Je n’imaginais pas toutes les souffrances, les humiliations que pouvaient faire subir l’illettrisme à ceux qui en sont les victimes ! Je n’imaginais pas le quotidien de leur vie où il était difficile de faire ses courses, de faire des démarches administratives, de retirer de l’argent, de prendre un rendez-vous, de subir les réflexions des autres, d’être obligé de trouver des stratagèmes, des stratégies pour pouvoir faire semblant de vivre normalement .
Il leur est impossible d’accéder au monde et comprendre l’environnement dans lequel ils évoluent. Dans notre société basée sur l’écrit, fortement bureaucratisée, aux technologies de l’information en constante évolution, l’illettrisme a pris de nouvelles formes et englobe de fait un nombre plus important de personnes.
Non, Je n’imaginais pas tout cela.

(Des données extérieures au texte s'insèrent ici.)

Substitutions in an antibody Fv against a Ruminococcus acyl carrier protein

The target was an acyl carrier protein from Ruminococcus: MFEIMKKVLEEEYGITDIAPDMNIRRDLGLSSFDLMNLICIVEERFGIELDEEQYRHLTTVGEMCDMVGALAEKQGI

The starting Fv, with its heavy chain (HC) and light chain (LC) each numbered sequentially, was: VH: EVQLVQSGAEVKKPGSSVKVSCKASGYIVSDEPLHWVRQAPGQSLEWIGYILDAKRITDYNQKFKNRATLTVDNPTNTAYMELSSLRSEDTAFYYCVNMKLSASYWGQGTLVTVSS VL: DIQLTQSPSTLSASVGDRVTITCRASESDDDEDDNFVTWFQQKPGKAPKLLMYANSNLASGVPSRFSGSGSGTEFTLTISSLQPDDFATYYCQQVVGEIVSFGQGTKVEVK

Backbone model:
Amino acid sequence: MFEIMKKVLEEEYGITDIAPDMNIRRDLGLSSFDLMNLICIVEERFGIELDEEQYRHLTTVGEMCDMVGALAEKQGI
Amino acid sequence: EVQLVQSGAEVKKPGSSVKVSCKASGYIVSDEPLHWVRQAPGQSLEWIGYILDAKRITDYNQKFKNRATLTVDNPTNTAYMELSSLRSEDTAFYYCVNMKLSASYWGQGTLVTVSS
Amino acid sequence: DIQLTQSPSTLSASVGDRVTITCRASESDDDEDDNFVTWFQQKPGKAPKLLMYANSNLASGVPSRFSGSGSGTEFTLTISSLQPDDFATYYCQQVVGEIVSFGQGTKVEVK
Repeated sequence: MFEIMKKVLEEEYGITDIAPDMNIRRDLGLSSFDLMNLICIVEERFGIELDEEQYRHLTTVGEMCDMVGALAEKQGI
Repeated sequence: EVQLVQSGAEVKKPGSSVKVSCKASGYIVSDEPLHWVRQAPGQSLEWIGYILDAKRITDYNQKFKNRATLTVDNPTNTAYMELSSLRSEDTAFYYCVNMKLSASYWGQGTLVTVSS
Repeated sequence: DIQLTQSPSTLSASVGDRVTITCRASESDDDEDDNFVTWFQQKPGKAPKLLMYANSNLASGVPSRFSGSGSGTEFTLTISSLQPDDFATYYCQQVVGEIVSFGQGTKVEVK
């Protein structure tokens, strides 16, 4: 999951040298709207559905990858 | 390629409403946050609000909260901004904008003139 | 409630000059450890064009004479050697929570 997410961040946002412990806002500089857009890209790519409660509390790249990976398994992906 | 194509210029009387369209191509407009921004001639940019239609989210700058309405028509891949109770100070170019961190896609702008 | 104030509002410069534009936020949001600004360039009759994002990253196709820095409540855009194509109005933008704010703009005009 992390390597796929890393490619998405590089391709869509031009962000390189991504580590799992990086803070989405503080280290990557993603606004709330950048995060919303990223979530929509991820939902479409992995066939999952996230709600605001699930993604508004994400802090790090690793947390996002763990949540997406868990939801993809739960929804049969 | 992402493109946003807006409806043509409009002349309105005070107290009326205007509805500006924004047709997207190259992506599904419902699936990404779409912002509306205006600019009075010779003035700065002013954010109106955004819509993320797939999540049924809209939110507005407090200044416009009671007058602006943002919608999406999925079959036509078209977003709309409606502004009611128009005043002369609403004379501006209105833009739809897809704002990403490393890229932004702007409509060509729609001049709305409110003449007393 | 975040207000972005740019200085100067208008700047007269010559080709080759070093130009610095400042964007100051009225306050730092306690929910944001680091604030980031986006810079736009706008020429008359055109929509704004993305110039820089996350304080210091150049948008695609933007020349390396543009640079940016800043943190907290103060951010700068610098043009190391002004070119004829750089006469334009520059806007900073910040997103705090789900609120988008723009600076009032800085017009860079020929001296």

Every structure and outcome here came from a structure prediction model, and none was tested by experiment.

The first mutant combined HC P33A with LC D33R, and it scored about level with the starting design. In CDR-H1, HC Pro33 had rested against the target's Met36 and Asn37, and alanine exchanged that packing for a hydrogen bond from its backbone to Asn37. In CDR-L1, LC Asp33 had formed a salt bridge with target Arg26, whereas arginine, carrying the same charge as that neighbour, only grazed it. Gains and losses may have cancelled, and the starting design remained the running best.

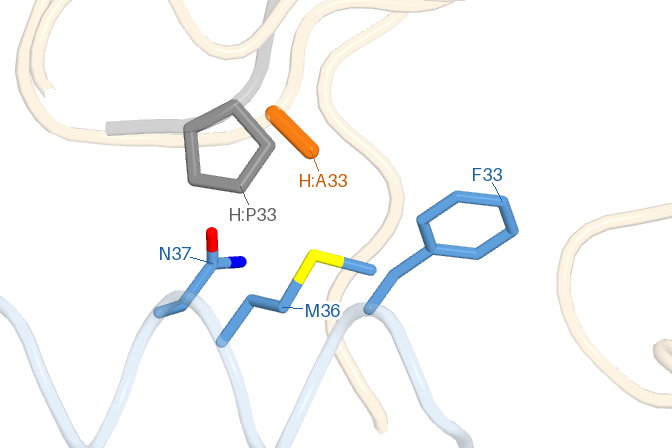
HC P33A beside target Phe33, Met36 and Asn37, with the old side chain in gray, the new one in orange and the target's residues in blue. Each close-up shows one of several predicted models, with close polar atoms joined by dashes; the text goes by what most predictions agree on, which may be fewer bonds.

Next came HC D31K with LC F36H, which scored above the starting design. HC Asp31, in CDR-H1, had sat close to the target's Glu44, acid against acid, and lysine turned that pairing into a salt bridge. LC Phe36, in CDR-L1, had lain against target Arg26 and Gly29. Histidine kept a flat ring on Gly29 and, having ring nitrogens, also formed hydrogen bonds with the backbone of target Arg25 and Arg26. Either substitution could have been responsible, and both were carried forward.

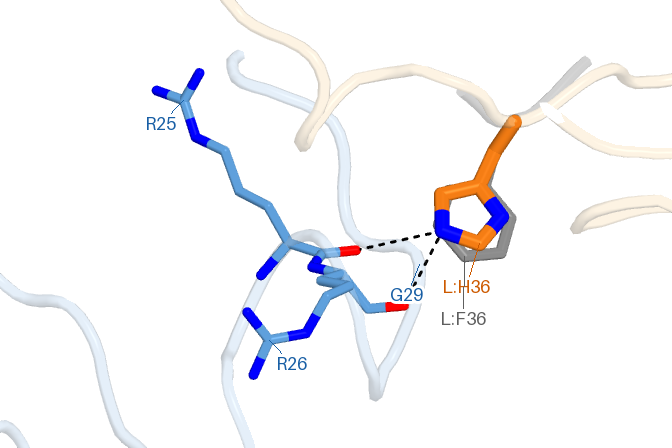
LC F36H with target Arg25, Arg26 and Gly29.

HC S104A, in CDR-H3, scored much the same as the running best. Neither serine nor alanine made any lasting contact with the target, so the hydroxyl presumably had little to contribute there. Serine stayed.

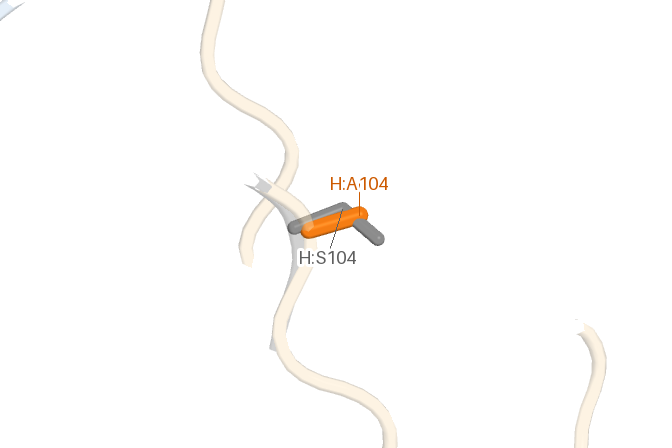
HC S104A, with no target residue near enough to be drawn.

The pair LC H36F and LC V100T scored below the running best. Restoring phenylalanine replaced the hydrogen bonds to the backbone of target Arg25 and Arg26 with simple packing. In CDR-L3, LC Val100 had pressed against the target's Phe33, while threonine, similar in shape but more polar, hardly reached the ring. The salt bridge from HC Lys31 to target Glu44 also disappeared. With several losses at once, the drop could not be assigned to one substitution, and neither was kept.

Je savais seulement la définition de l’illettrisme (qui qualifie la situation des personnes ayant été scolarisées en France mais ayant perdu ou n’ayant pas acquis une maitrise suffisante de la lecture, de l’écriture, du calcul, des compétences de base pour être autonome dans les situations simples de la vie courante)… mais pas ce qu’il y avait derrière.Mon arrivée à CLE m’a permis de découvrir ces réalités et les mots qui vont avec : peur, honte, dépendance, manque de confiance en soi, repli sur soi, pas ou peu de vie sociale, isolement, ….
Je n’imaginais pas les réalités des chiffres :
● 12% d’illettrisme en Poitou-Charentes.
● 128 500 personnes (de 18 à 65 ans) en situation d’illettrisme (dont 113 500 ont été scolarisées en France).
● Le Poitou-Charente (12%) est au-dessus de la moyenne nationale (9%).
● Les Deux-Sèvres, pour les jeunes en situation d’illettrisme, est au 3ème rang national.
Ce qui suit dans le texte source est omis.